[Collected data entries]
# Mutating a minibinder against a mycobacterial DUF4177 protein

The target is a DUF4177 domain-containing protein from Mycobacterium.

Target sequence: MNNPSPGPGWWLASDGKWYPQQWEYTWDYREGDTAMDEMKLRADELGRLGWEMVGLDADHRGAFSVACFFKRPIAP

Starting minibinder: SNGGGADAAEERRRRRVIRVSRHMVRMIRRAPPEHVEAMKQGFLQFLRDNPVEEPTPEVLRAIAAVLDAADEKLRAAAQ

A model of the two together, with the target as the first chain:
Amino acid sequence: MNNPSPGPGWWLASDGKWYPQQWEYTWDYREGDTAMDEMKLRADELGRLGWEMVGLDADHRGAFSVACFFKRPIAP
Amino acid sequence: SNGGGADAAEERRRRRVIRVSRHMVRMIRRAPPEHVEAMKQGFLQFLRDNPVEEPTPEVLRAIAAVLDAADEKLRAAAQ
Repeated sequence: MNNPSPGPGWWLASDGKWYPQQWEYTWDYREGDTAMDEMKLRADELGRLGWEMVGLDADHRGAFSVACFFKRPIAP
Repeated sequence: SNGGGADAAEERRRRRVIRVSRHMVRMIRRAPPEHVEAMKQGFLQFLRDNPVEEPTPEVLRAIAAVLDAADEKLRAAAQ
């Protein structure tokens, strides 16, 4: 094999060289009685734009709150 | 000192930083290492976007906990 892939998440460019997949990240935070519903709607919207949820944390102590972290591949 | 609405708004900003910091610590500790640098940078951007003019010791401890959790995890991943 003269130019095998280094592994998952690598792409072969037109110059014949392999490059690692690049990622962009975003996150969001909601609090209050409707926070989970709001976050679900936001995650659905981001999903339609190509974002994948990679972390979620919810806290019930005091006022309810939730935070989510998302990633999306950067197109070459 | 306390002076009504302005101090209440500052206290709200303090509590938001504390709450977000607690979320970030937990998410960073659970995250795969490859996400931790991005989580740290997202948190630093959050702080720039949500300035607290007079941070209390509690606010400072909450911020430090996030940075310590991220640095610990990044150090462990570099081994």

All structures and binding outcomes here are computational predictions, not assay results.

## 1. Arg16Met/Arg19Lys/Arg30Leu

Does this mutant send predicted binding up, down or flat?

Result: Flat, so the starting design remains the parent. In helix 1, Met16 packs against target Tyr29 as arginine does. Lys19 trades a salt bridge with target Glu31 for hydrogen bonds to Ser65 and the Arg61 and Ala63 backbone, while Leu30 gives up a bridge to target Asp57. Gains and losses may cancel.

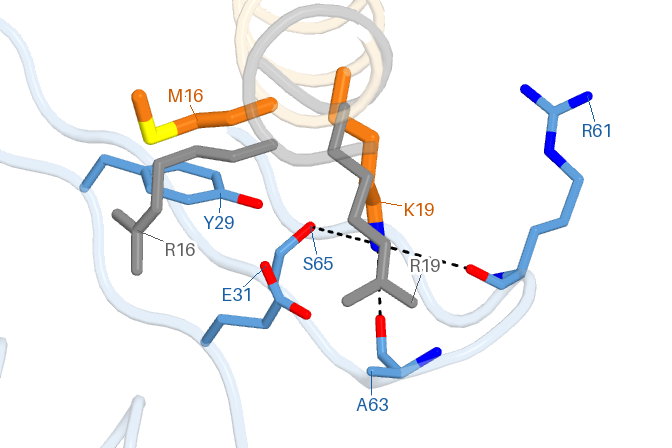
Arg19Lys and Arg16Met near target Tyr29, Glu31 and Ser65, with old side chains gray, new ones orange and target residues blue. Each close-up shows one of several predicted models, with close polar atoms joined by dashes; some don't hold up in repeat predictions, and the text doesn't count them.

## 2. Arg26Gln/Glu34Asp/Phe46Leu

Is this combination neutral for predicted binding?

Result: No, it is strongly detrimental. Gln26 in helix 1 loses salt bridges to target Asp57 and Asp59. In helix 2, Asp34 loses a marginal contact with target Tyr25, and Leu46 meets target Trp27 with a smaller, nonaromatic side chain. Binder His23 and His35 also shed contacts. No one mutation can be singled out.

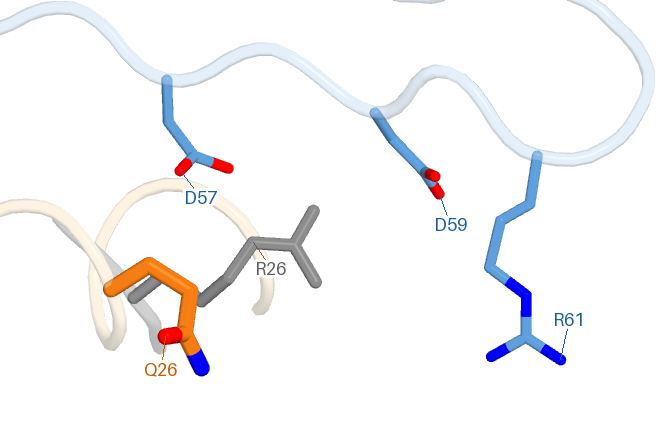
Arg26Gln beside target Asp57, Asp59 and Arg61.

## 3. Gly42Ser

■ EXERCISE OBJECTIVE
Return all records exactly as they stand above, except for pictures.

■ EXERCISE ANSWER
# Mutating a minibinder against a mycobacterial DUF4177 protein

The target is a DUF4177 domain-containing protein from Mycobacterium.

Target sequence: MNNPSPGPGWWLASDGKWYPQQWEYTWDYREGDTAMDEMKLRADELGRLGWEMVGLDADHRGAFSVACFFKRPIAP

Starting minibinder: SNGGGADAAEERRRRRVIRVSRHMVRMIRRAPPEHVEAMKQGFLQFLRDNPVEEPTPEVLRAIAAVLDAADEKLRAAAQ

A model of the two together, with the target as the first chain:
Amino acid sequence: MNNPSPGPGWWLASDGKWYPQQWEYTWDYREGDTAMDEMKLRADELGRLGWEMVGLDADHRGAFSVACFFKRPIAP
Amino acid sequence: SNGGGADAAEERRRRRVIRVSRHMVRMIRRAPPEHVEAMKQGFLQFLRDNPVEEPTPEVLRAIAAVLDAADEKLRAAAQ
Repeated sequence: MNNPSPGPGWWLASDGKWYPQQWEYTWDYREGDTAMDEMKLRADELGRLGWEMVGLDADHRGAFSVACFFKRPIAP
Repeated sequence: SNGGGADAAEERRRRRVIRVSRHMVRMIRRAPPEHVEAMKQGFLQFLRDNPVEEPTPEVLRAIAAVLDAADEKLRAAAQ
């Protein structure tokens, strides 16, 4: 094999060289009685734009709150 | 000192930083290492976007906990 892939998440460019997949990240935070519903709607919207949820944390102590972290591949 | 609405708004900003910091610590500790640098940078951007003019010791401890959790995890991943 003269130019095998280094592994998952690598792409072969037109110059014949392999490059690692690049990622962009975003996150969001909601609090209050409707926070989970709001976050679900936001995650659905981001999903339609190509974002994948990679972390979620919810806290019930005091006022309810939730935070989510998302990633999306950067197109070459 | 306390002076009504302005101090209440500052206290709200303090509590938001504390709450977000607690979320970030937990998410960073659970995250795969490859996400931790991005989580740290997202948190630093959050702080720039949500300035607290007079941070209390509690606010400072909450911020430090996030940075310590991220640095610990990044150090462990570099081994």

All structures and binding outcomes here are computational predictions, not assay results.

## 1. Arg16Met/Arg19Lys/Arg30Leu

Does this mutant send predicted binding up, down or flat?

Result: Flat, so the starting design remains the parent. In helix 1, Met16 packs against target Tyr29 as arginine does. Lys19 trades a salt bridge with target Glu31 for hydrogen bonds to Ser65 and the Arg61 and Ala63 backbone, while Leu30 gives up a bridge to target Asp57. Gains and losses may cancel.

Arg19Lys and Arg16Met near target Tyr29, Glu31 and Ser65, with old side chains gray, new ones orange and target residues blue. Each close-up shows one of several predicted models, with close polar atoms joined by dashes; some don't hold up in repeat predictions, and the text doesn't count them.

## 2. Arg26Gln/Glu34Asp/Phe46Leu

Is this combination neutral for predicted binding?

Result: No, it is strongly detrimental. Gln26 in helix 1 loses salt bridges to target Asp57 and Asp59. In helix 2, Asp34 loses a marginal contact with target Tyr25, and Leu46 meets target Trp27 with a smaller, nonaromatic side chain. Binder His23 and His35 also shed contacts. No one mutation can be singled out.

Arg26Gln beside target Asp57, Asp59 and Arg61.

## 3. Gly42Ser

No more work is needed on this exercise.